Perhaps one of the reasons is simply that DC characters are less interesting. The two DC movies that cracked the top ten superhero films? “The Dark Knight” and “The Dark Knight Rises,” a pair of Batman films. Notably missing from the top ten? Superman, whose marquee movie “Man of Steel” came in at fourteenth. There’s something telling in this. Batman, with his tortured backstory, clear emotional complexity, and colorful villains, is a character who’s inherently interesting at first glance. Superman, the invincible and truly (some would say boringly) good son of krypton, is a character with whom we need to interact with for far longer than a three-hour movie to really understand his complexity. Marvel characters, one could argue, are simply quirkier and a bit more immediately interesting than their DC counterparts.
However, I think this would be an overly simplistic argument. After all, it's absurd to say that the studio that produced characters like The Joker and rich societies like that of the Green Lantern Corps can’t create interesting things.
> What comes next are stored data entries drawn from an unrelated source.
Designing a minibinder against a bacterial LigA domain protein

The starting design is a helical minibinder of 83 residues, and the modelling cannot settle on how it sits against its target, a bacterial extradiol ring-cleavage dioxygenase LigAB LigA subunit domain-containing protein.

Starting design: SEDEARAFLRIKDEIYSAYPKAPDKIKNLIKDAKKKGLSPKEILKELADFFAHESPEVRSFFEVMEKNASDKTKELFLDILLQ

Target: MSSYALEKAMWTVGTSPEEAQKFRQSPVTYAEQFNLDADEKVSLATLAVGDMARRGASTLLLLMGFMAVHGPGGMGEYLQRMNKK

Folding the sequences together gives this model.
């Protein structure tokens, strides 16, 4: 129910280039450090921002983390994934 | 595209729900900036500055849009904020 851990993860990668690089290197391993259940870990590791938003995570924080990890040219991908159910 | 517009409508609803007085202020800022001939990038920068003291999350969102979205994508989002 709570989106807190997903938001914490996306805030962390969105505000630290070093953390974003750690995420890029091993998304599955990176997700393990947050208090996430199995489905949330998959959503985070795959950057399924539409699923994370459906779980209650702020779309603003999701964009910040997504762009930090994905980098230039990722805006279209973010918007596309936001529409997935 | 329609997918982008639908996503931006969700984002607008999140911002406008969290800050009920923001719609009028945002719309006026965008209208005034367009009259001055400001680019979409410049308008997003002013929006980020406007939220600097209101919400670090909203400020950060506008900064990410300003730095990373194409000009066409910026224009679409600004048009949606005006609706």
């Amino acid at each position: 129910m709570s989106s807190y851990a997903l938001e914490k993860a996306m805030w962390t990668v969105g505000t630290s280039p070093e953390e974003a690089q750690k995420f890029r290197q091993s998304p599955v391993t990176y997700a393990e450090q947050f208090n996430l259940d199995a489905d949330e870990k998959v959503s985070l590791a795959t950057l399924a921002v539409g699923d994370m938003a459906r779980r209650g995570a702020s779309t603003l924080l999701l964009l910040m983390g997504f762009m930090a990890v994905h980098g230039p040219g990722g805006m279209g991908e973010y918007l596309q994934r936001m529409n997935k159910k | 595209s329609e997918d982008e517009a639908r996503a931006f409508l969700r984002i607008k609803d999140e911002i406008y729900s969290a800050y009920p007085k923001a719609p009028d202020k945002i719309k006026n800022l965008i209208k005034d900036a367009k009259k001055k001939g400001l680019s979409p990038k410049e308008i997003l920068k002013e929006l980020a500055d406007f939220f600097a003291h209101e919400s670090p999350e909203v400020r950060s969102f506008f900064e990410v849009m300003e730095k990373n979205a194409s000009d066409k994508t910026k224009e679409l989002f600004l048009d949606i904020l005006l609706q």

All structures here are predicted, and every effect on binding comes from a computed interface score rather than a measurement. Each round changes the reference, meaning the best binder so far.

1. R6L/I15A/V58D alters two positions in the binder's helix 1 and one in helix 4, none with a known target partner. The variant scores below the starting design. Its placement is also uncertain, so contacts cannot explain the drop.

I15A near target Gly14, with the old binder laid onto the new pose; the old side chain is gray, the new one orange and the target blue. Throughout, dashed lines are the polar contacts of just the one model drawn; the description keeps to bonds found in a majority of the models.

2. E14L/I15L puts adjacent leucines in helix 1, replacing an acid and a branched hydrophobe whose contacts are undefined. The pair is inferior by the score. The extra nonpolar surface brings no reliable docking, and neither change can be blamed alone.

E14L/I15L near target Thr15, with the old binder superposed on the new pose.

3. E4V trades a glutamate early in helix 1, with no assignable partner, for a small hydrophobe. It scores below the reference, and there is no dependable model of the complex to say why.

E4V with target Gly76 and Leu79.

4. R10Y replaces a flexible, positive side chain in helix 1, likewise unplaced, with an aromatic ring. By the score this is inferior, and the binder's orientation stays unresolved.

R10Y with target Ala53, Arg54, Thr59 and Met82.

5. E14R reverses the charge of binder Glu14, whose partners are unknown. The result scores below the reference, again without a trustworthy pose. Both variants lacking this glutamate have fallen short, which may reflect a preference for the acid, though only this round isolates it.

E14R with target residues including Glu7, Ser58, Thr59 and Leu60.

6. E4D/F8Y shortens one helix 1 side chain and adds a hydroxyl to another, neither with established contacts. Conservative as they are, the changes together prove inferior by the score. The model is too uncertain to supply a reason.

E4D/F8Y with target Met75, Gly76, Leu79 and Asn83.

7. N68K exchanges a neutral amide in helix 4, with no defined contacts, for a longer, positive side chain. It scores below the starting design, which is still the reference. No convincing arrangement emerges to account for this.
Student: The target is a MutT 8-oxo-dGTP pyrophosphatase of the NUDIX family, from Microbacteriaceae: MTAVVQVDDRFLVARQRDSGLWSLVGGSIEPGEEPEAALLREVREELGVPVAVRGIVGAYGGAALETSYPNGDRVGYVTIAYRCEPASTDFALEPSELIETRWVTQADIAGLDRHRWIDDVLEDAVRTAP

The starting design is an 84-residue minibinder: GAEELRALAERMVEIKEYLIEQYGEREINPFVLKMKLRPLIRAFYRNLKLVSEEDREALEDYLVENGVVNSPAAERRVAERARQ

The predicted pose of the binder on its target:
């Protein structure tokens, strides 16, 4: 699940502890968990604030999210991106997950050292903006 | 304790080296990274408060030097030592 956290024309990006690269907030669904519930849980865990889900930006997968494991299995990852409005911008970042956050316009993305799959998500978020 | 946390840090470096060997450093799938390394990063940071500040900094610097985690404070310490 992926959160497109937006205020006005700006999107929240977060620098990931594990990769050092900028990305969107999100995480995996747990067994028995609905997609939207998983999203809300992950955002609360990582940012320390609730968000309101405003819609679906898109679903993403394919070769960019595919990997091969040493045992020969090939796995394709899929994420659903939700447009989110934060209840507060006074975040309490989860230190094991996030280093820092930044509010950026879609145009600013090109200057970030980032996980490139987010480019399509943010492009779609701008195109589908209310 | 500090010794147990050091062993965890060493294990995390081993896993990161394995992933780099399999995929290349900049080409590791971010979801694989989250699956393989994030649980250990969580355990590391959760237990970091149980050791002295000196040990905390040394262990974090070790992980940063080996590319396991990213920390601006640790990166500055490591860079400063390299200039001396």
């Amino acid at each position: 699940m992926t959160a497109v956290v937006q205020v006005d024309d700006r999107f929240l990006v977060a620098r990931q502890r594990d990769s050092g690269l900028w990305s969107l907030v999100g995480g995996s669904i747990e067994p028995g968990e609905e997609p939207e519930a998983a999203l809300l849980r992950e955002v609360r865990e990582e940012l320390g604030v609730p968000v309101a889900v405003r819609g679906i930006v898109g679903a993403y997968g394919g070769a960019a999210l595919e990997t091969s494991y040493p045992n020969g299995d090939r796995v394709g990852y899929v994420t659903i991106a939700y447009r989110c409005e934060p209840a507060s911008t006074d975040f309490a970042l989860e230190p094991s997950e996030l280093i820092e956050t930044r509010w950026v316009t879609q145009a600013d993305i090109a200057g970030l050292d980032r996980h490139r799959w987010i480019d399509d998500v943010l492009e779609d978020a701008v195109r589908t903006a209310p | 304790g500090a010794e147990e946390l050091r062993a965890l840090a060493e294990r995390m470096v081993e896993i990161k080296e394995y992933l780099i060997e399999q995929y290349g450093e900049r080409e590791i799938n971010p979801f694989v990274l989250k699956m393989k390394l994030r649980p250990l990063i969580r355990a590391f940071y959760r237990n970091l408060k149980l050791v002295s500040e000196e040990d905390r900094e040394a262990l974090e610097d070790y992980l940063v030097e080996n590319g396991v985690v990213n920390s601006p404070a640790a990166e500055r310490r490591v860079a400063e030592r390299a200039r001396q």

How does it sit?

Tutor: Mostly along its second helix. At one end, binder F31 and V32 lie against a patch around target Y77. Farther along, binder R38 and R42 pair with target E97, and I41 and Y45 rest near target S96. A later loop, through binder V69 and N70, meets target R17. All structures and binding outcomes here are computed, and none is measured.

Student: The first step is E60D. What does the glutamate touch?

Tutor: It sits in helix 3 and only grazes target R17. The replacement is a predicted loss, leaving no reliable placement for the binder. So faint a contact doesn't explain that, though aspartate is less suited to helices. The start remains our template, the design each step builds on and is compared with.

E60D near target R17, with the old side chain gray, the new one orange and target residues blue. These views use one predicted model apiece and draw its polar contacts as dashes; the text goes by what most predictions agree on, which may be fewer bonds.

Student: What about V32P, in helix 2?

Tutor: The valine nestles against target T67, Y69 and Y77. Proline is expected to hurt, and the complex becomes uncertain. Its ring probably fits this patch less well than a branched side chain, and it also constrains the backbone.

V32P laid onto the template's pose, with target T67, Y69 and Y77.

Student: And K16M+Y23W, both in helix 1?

However, Marvel seems to be far more willing to reach deep into into their wheelhouse of characters to head up their major films than DC is. Think of the movies put our by DC comics in the recent past. Excluding “Suicide Squad,” the vast majority of the films focus on the “big names” of DC, Batman and Superman, with the future of the company looking toward the company’s most well-recognized team, the Justice League. In contrast, the main characters in Marvel’s recently released movies run the gamut from the surprisingly epic Ant-Man to the obscure but absolutely hilarious Deadpool. Marvel reaches deep into their store of heroes to make their movies, and their use of characters audiences are unfamiliar with keep those audiences constantly interested in new discoveries.
I think these two explanations are each only one part of the real reason Marvel is smashing DC, at least in film. Batman and Superman have both been done before, and done so many times that it’s hard to make a movie about them that’s truly new and interesting. Marvel, however, is incredibly willing to explore a huge diversity of characters for their blockbuster films, which keeps their film productions feeling fresh and new. DC focuses too much on their big three, to the point that those three actually bore us despite their massive potential. Marvel can see that potential in all their characters, and it's this vision that lets them dominate the comics world.